__WORK INSTRUCTION__.
Find every line below where the string "predicted" shows up, and copy those lines.

......

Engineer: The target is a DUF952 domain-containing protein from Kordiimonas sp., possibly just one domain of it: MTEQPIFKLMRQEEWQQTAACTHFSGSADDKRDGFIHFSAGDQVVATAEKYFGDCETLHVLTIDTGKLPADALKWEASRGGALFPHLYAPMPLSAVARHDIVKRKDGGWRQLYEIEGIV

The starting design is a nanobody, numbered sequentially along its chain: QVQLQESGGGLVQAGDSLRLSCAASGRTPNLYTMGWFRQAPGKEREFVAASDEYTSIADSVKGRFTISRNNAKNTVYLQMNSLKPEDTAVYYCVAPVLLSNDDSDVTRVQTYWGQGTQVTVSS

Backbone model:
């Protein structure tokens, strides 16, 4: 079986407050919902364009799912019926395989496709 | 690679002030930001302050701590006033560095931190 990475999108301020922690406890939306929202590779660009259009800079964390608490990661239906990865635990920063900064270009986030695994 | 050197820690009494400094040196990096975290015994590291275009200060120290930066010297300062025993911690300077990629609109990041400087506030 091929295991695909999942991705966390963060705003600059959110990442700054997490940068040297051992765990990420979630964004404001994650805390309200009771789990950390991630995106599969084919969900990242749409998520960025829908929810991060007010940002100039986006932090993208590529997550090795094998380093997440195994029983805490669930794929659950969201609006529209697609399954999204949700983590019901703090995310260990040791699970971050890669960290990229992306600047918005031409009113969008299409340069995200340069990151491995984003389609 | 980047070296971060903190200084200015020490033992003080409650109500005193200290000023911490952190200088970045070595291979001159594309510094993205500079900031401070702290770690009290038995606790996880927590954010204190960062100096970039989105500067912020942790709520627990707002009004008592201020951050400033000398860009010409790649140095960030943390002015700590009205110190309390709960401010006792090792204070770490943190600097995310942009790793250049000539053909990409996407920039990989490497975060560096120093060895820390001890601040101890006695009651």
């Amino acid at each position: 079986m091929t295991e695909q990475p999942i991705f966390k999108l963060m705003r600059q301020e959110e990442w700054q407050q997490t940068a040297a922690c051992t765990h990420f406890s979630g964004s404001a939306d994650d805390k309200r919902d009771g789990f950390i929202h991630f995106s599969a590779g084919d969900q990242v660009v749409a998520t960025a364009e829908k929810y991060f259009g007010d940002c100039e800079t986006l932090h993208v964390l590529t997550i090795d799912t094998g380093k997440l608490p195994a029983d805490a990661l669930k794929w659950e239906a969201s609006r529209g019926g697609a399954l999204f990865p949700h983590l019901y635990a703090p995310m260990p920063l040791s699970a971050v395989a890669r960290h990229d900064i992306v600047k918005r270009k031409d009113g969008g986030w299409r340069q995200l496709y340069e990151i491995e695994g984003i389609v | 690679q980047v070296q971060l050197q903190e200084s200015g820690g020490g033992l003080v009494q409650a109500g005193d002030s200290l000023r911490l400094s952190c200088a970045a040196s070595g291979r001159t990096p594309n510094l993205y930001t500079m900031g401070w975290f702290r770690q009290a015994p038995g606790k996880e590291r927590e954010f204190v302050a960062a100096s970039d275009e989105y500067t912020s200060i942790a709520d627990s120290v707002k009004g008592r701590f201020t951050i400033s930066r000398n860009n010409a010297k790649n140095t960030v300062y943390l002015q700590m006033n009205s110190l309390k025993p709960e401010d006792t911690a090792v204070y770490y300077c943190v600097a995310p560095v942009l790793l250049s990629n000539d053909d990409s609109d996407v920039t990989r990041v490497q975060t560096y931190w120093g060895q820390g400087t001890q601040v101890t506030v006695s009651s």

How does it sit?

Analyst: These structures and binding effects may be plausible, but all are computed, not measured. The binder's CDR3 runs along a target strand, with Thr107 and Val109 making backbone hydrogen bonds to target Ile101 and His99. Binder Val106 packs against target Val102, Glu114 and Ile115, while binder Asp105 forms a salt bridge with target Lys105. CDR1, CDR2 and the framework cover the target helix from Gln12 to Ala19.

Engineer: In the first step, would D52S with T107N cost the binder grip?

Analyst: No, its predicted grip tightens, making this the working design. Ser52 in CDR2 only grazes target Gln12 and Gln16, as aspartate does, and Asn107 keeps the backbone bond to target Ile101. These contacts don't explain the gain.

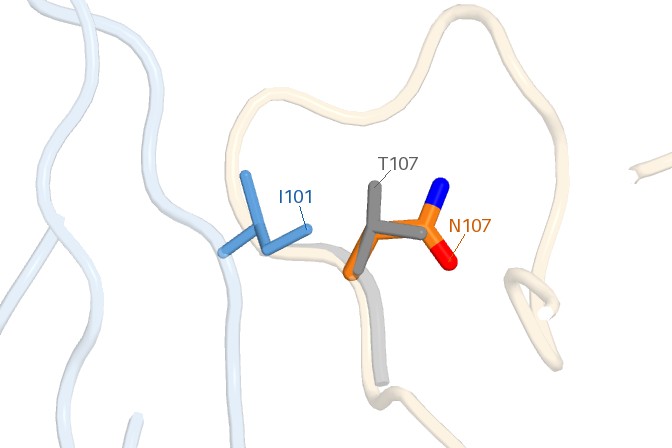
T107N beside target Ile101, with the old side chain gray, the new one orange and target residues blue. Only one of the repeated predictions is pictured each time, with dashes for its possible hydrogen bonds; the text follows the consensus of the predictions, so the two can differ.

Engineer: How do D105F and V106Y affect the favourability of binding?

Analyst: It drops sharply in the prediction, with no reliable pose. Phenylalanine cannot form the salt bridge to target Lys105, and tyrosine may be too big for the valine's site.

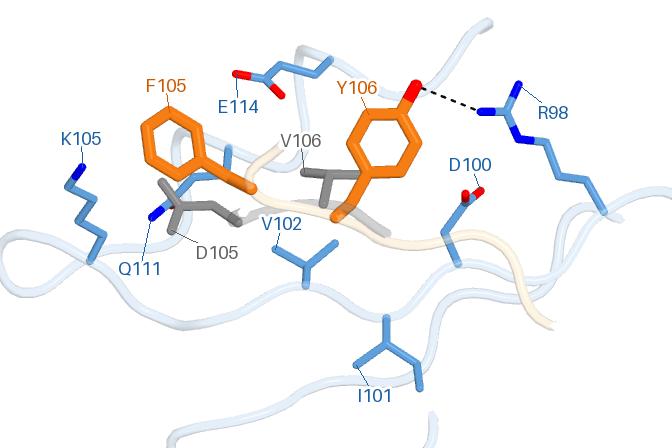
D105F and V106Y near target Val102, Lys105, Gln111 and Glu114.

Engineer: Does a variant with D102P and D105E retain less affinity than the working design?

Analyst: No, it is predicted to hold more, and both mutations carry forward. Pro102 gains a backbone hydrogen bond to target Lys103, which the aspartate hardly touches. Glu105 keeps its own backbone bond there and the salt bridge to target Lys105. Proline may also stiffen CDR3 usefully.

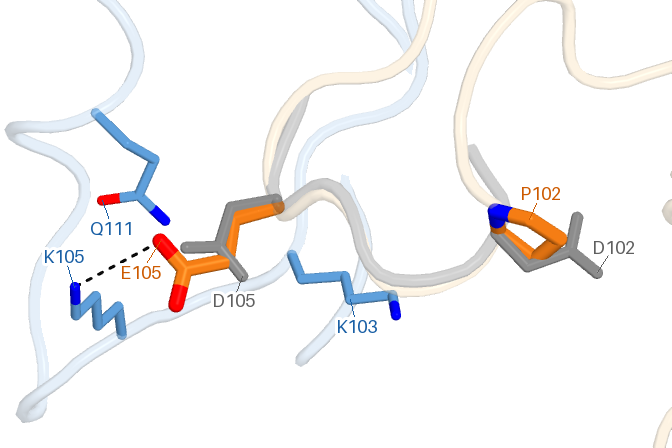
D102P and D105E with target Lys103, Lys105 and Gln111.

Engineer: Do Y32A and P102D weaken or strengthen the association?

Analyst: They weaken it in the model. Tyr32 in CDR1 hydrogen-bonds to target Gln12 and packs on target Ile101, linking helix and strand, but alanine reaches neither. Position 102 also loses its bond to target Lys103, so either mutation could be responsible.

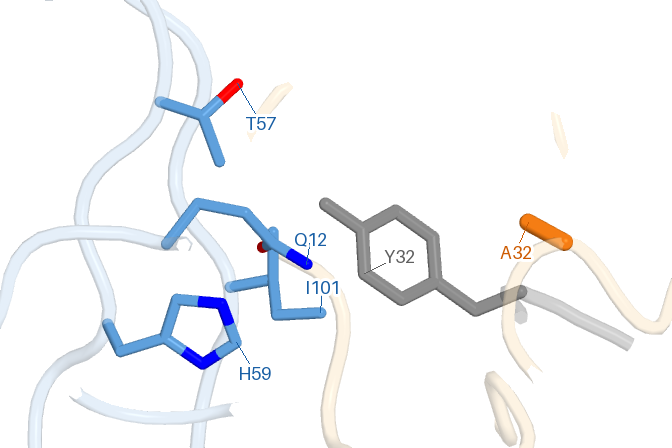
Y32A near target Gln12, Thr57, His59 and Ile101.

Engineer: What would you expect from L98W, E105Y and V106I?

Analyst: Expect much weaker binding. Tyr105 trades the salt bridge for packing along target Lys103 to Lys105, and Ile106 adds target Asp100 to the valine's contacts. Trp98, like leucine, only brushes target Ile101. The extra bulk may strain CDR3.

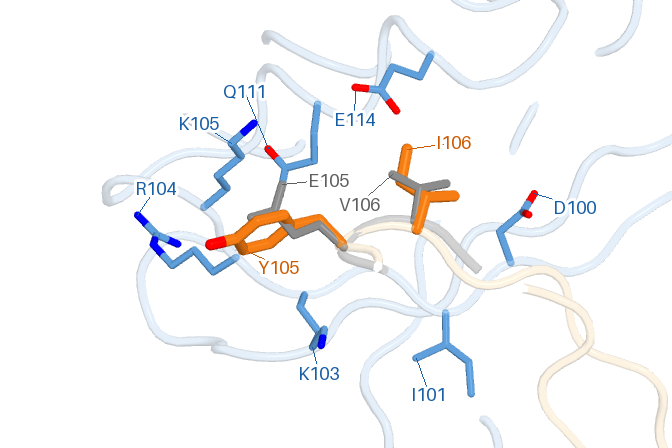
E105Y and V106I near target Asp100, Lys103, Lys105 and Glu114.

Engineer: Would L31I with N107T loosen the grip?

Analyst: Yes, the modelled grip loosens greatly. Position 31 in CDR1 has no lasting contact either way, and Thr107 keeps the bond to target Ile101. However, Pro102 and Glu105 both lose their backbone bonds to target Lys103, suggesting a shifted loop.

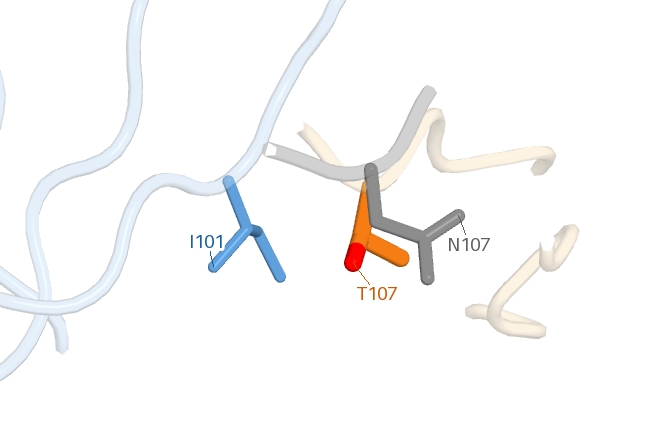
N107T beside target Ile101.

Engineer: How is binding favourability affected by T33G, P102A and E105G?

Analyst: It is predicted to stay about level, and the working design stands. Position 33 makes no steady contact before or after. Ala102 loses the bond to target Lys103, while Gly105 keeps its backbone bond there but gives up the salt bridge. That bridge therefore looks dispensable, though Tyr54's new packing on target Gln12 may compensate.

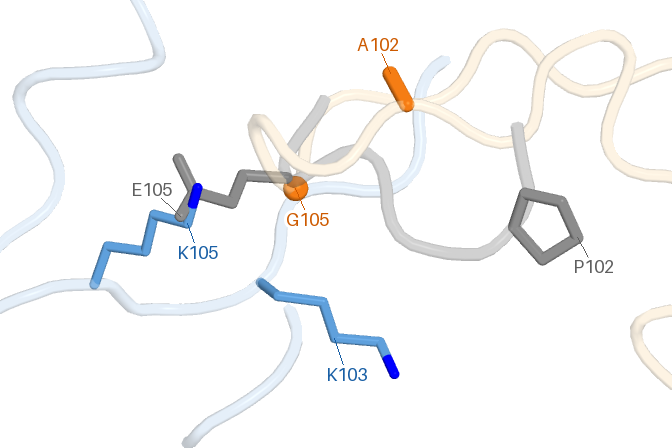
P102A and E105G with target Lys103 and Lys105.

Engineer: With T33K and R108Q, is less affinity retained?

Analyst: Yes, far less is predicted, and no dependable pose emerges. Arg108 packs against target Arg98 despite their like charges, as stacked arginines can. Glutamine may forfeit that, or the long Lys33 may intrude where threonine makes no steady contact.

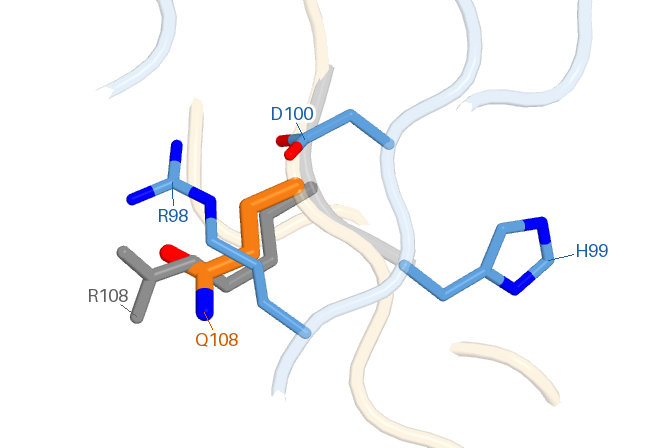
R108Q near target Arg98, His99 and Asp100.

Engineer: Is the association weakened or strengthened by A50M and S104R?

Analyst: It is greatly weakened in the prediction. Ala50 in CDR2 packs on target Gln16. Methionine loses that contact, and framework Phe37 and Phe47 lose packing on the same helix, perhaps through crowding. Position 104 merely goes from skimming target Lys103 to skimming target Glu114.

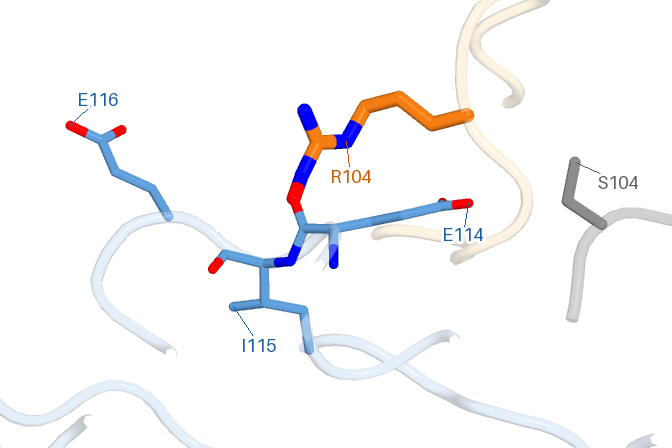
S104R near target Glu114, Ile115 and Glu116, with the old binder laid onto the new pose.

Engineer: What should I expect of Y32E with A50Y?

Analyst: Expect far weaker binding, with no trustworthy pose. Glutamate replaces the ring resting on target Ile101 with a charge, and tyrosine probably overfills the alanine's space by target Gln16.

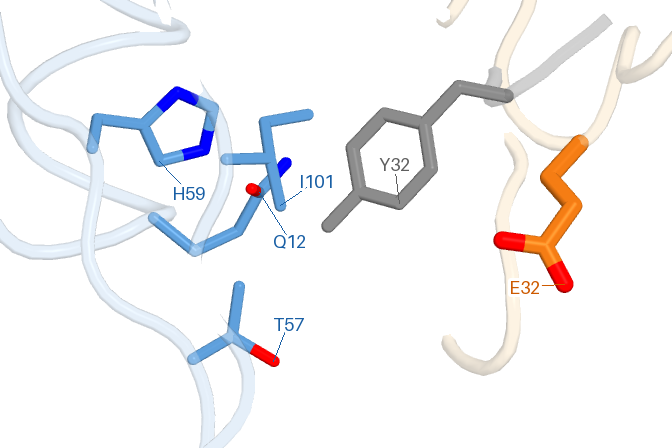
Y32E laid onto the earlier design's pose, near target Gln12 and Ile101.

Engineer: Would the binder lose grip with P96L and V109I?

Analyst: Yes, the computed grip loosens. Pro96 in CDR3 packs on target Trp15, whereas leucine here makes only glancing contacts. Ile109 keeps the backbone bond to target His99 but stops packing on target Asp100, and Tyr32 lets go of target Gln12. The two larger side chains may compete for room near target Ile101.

......

__SOLUTION__.
Analyst: No, its predicted grip tightens, making this the working design. Ser52 in CDR2 only grazes target Gln12 and Gln16, as aspartate does, and Asn107 keeps the backbone bond to target Ile101. These contacts don't explain the gain.
Analyst: No, it is predicted to hold more, and both mutations carry forward. Pro102 gains a backbone hydrogen bond to target Lys103, which the aspartate hardly touches. Glu105 keeps its own backbone bond there and the salt bridge to target Lys105. Proline may also stiffen CDR3 usefully.
Analyst: It is predicted to stay about level, and the working design stands. Position 33 makes no steady contact before or after. Ala102 loses the bond to target Lys103, while Gly105 keeps its backbone bond there but gives up the salt bridge. That bridge therefore looks dispensable, though Tyr54's new packing on target Gln12 may compensate.
Analyst: Yes, far less is predicted, and no dependable pose emerges. Arg108 packs against target Arg98 despite their like charges, as stacked arginines can. Glutamine may forfeit that, or the long Lys33 may intrude where threonine makes no steady contact.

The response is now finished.